Amepou was born in Madang in 1988 and attended Holy Spirit Primary School, then Tushab Secondary School. She studied at the University of Papua New Guinea and graduated in 2011 with a Bachelor of Science with a focus on marine biology. After graduation from her BSc, during her honours year of study, she volunteered for the "Piku" project, a Canberra University research and conservation program to protect the endangered Papuan softshell turtle - Carettochelys insculpta. The project was funded by ExxonMobil, which then funded her incomplete Master's degree at the Institute for Applied Ecology at the University of Canberra. In 2019 she was appointed Director of the Piku Biodiversity Network Inc., which emerged from the previous conservation programme. Human harvesting of the turtles is the major threat they face in Papua New Guinea, and Amepou's work encourages communities to self-impose no-harvest zones and to monitor turtle numbers to try to build sustainable populations.

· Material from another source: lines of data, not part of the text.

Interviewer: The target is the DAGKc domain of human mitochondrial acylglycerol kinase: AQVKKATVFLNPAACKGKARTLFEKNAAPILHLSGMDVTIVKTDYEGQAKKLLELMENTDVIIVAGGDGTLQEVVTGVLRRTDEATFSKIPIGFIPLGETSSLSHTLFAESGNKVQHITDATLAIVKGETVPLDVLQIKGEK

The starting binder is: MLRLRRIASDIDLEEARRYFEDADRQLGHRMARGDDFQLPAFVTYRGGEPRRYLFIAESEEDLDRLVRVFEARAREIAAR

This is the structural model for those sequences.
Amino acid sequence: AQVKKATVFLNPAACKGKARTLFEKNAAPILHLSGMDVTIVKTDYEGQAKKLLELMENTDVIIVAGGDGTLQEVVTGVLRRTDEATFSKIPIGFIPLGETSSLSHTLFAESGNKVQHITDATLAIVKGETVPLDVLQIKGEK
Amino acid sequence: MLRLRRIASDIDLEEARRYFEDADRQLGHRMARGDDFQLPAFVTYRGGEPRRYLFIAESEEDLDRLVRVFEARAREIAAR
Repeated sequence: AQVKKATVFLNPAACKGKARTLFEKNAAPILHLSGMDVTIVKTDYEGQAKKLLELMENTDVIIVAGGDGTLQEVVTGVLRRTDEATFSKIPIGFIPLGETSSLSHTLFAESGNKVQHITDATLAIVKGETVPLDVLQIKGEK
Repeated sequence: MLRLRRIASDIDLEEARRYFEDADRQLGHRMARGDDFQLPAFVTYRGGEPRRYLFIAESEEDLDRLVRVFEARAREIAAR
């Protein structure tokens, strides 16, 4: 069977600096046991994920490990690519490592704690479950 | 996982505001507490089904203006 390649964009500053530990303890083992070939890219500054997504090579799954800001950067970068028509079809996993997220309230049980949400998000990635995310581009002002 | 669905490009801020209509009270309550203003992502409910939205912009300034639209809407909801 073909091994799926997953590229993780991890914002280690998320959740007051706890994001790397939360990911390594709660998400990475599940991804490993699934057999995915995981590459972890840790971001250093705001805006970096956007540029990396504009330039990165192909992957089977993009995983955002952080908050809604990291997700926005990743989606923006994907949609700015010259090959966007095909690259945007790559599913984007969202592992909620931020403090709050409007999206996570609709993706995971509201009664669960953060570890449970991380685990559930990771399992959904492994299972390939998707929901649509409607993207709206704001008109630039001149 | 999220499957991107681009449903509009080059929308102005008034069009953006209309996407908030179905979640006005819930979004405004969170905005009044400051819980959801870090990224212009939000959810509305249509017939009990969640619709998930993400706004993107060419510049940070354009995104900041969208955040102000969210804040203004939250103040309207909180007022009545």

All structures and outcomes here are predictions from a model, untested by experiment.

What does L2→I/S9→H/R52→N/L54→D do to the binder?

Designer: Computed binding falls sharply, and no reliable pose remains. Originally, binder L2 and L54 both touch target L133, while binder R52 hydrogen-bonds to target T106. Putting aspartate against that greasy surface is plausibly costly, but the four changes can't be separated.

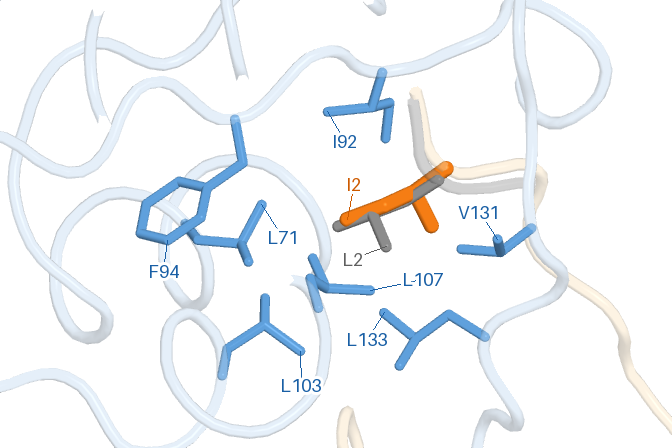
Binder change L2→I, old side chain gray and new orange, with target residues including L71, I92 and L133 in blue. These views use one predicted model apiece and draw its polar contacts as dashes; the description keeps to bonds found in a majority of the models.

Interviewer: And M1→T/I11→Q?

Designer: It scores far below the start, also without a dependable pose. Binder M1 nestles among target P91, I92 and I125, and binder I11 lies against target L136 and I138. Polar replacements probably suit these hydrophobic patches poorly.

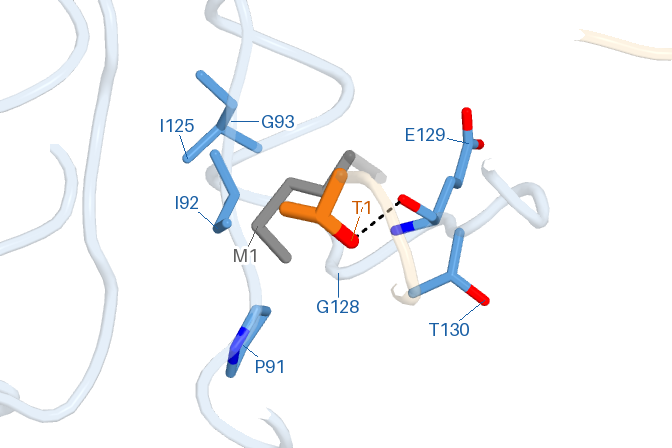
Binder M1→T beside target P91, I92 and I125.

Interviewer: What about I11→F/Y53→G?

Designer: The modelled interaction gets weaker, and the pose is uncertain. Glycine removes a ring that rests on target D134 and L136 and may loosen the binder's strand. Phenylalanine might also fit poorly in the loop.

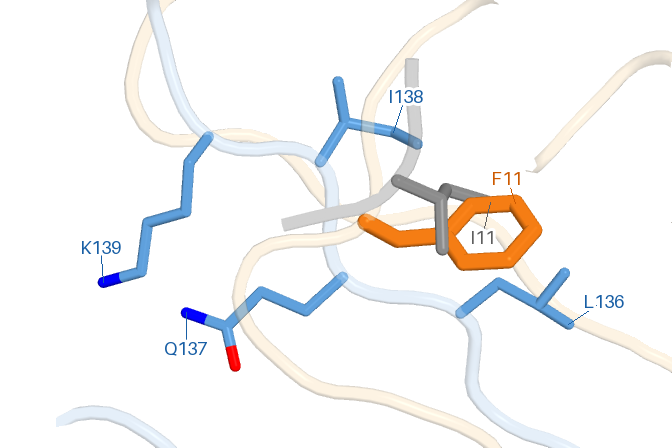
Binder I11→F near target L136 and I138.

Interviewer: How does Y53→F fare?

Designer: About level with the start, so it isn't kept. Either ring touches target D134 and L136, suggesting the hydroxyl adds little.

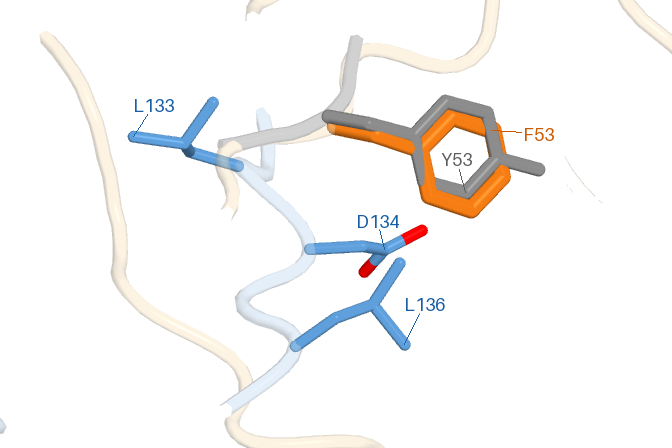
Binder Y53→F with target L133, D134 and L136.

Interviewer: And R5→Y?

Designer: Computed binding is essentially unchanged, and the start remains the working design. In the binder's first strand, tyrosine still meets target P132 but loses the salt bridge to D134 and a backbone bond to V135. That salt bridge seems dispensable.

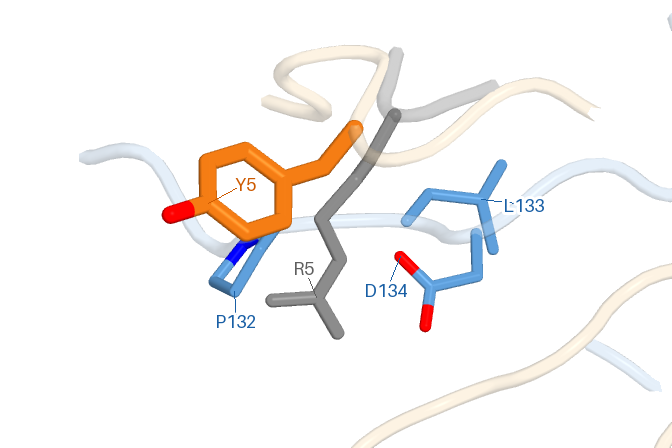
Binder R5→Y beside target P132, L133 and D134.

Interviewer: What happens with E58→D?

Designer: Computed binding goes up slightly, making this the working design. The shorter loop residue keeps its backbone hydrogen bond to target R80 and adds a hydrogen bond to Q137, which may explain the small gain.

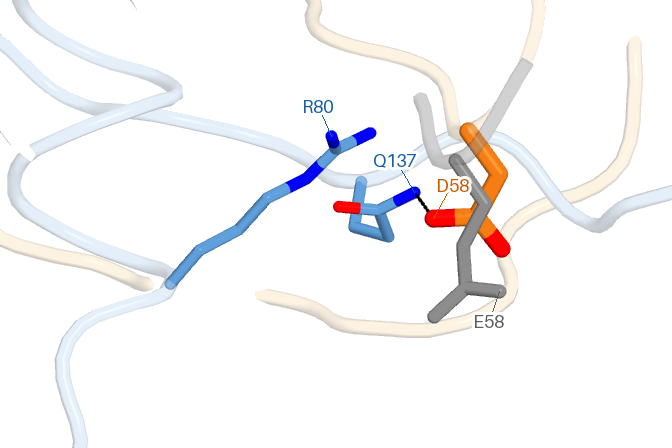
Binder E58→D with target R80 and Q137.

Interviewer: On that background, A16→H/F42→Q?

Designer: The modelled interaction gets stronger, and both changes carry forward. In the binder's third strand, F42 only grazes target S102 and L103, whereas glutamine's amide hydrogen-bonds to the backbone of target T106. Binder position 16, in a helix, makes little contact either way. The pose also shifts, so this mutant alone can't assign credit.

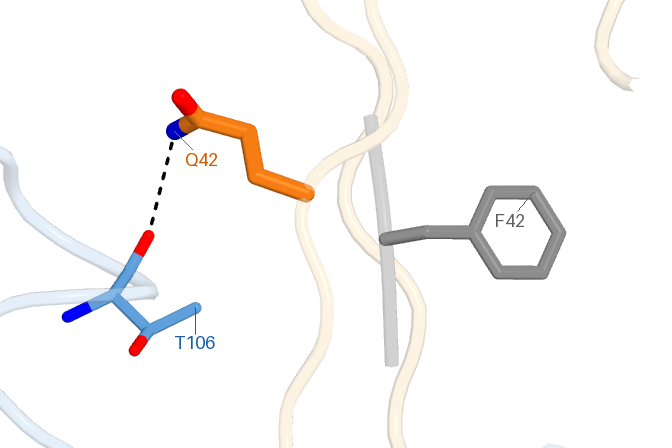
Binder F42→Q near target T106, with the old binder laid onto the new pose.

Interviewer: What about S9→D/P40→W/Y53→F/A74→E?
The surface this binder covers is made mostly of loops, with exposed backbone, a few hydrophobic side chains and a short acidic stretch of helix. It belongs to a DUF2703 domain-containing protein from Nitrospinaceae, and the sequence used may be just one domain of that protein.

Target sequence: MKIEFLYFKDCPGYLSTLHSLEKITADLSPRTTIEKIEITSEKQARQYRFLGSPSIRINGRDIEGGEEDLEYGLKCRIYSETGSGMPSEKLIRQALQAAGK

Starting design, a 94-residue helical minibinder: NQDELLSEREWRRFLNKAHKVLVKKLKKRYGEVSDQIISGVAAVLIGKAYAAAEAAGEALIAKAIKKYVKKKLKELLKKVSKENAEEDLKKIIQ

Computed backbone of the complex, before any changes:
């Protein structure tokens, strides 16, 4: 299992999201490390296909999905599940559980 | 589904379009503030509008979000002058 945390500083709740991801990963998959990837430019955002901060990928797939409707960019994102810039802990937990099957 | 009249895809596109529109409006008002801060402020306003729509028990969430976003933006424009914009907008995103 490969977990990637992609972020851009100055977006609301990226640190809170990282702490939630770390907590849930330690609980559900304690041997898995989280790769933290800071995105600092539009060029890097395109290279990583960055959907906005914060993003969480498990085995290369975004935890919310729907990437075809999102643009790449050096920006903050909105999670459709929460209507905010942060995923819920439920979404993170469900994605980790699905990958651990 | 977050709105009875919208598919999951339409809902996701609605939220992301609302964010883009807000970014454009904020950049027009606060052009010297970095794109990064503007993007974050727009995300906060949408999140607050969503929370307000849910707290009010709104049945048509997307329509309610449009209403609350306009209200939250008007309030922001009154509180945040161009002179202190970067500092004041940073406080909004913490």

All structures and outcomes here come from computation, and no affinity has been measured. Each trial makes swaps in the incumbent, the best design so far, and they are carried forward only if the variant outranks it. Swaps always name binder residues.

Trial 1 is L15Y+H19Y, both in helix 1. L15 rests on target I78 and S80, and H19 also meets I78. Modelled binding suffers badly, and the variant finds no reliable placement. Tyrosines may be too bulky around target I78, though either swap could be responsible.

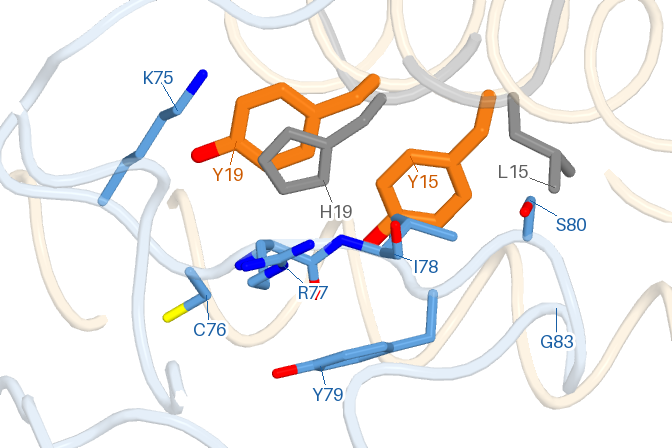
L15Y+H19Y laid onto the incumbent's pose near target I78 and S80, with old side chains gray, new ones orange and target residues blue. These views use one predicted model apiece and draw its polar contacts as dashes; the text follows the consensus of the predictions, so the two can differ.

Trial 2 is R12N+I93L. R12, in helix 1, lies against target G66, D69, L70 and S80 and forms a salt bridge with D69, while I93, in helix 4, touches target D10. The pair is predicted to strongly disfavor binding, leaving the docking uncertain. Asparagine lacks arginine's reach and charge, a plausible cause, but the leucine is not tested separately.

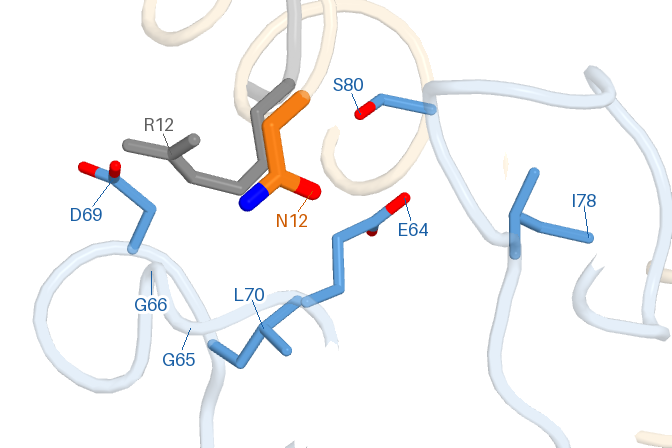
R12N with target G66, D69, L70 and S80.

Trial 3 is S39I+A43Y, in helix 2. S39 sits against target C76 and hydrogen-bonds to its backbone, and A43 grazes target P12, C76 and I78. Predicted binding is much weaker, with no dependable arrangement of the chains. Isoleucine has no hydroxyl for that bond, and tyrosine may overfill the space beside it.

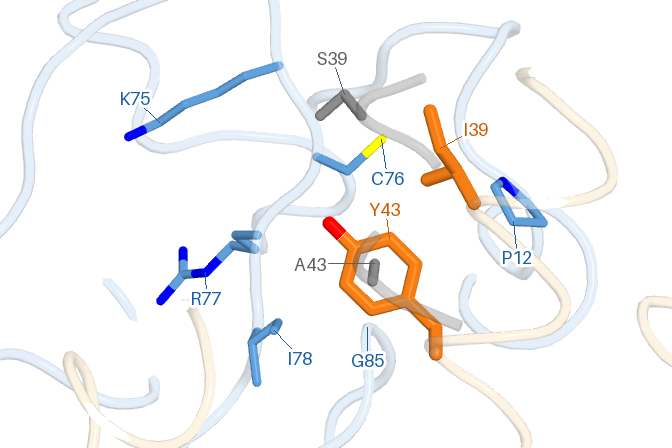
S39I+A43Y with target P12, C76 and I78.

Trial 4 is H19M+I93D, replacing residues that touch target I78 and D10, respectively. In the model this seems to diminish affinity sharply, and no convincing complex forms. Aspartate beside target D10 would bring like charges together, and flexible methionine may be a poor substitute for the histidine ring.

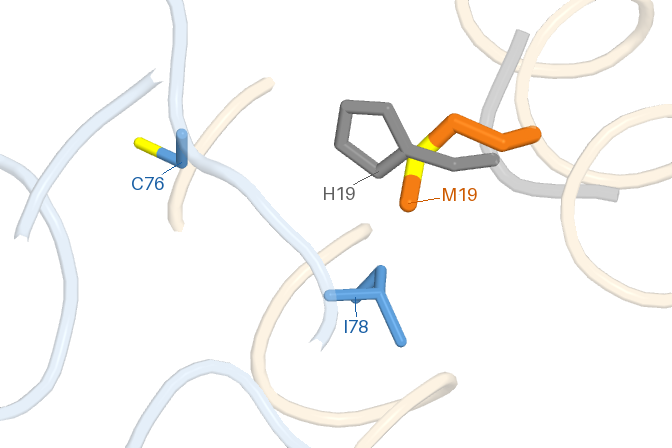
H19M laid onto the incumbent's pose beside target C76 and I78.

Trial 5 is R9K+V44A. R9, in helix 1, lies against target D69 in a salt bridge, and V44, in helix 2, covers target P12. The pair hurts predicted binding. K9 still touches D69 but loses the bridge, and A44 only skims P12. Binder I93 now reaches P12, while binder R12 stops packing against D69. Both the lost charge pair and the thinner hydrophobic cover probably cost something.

In addition to her work on the project, she works and researches as a herpetologist. In 2015, alongside a team of Australian scientists, she described the new species Elseya rhodini and the subgenus Hanwarachelys within the genus Elseya as part of a revision of the species complex around the New Guinea snapping turtle Elseya novaeguineae. The research team worked on the entire species complex and, in addition to the newly described species, also raised Elseya schultzei, previously regarded as a synonym, to species status again. In 2017 she was part of the team that established the Endangered status of the Papuan Softshell Turtle status for the International Union for Conservation of Nature (IUCN). In June 2019, she co-authored an article appeared on the status of the chytrid fungus (Batrachochytrium dendrobatidis), which is pathogenic in numerous amphibians.

== Awards ==
- Pride of PNG Women’s Award (Environment) - 2015
- Youth Champion for Sustainable Development Goals of the United Nations - 2017

== Publications ==

- C. Eisemberg, M. Rose, B. Yaru, Y. Amepou, A. Georges: Salinity of the coastal nesting environment and its association with body size in the estuarine pig-nosed turtle. Journal of Zoology, London 295, 2015; S. 65–74.
- Scott Thomson, Yolarnie Amepou, Jim Anamiato, Arthur Georges: A new species and subgenus of Elseya (Testudines: Pleurodira: Chelidae) from New Guinea. Zootaxa 4006 (1), 21. August 2015.
- C. Eisemberg, Y. Amepou, M. Rose, B. Yaru, A. Georges: Defining priority areas through social and biological data for the pig-nosed turtle (Carettochelys insculpta) conservation program in the Kikori Region, Papua New Guinea. Journal for Nature Conservation 28, 2015; S. 19–25.
- Y. Amepou: The Piku Project: Saving Papua New Guinea's endangered pig nosed turtle. The Tortoise 5, 2016; S. 52–19.
- D. Bower, S. Clulow, Y. Amepou, A. Georges: Diaries of Frog Research Adventures in Wau Creek Research Station, Papua New Guinea. FrogLog 25(2), 2017; S. 17–21.
- Deborah S. Bower, Karen R. Lips, Yolarnie Amepou, Stephen Richards, Chris Dahl, Elizah Nagombi, Miriam Supuma, Lisa Dabek, Ross A. Alford, Lin Schwarzkopf, Mark Ziembicki, Jeffrey N. Noro, Amir Hamidy, Graeme R. Gillespie, Lee Berger, Carla Eisemberg, Yiming Li, Xuan Liu, Charlotte K. Jennings, Burhan Tjaturadi, Andrew Peters, Andrew K. Krockenberger, Dillian Nason, Mirza D. Kusrini, Rebecca J. Webb, Lee F. Skerratt, Chris Banks, Andrew L. Mack, Arthur Georges, Simon Clulow: Island of opportunity: can New Guinea protect amphibians from a globally emerging pathogen? Frontiers in Ecology and the Environment, Juni 2019.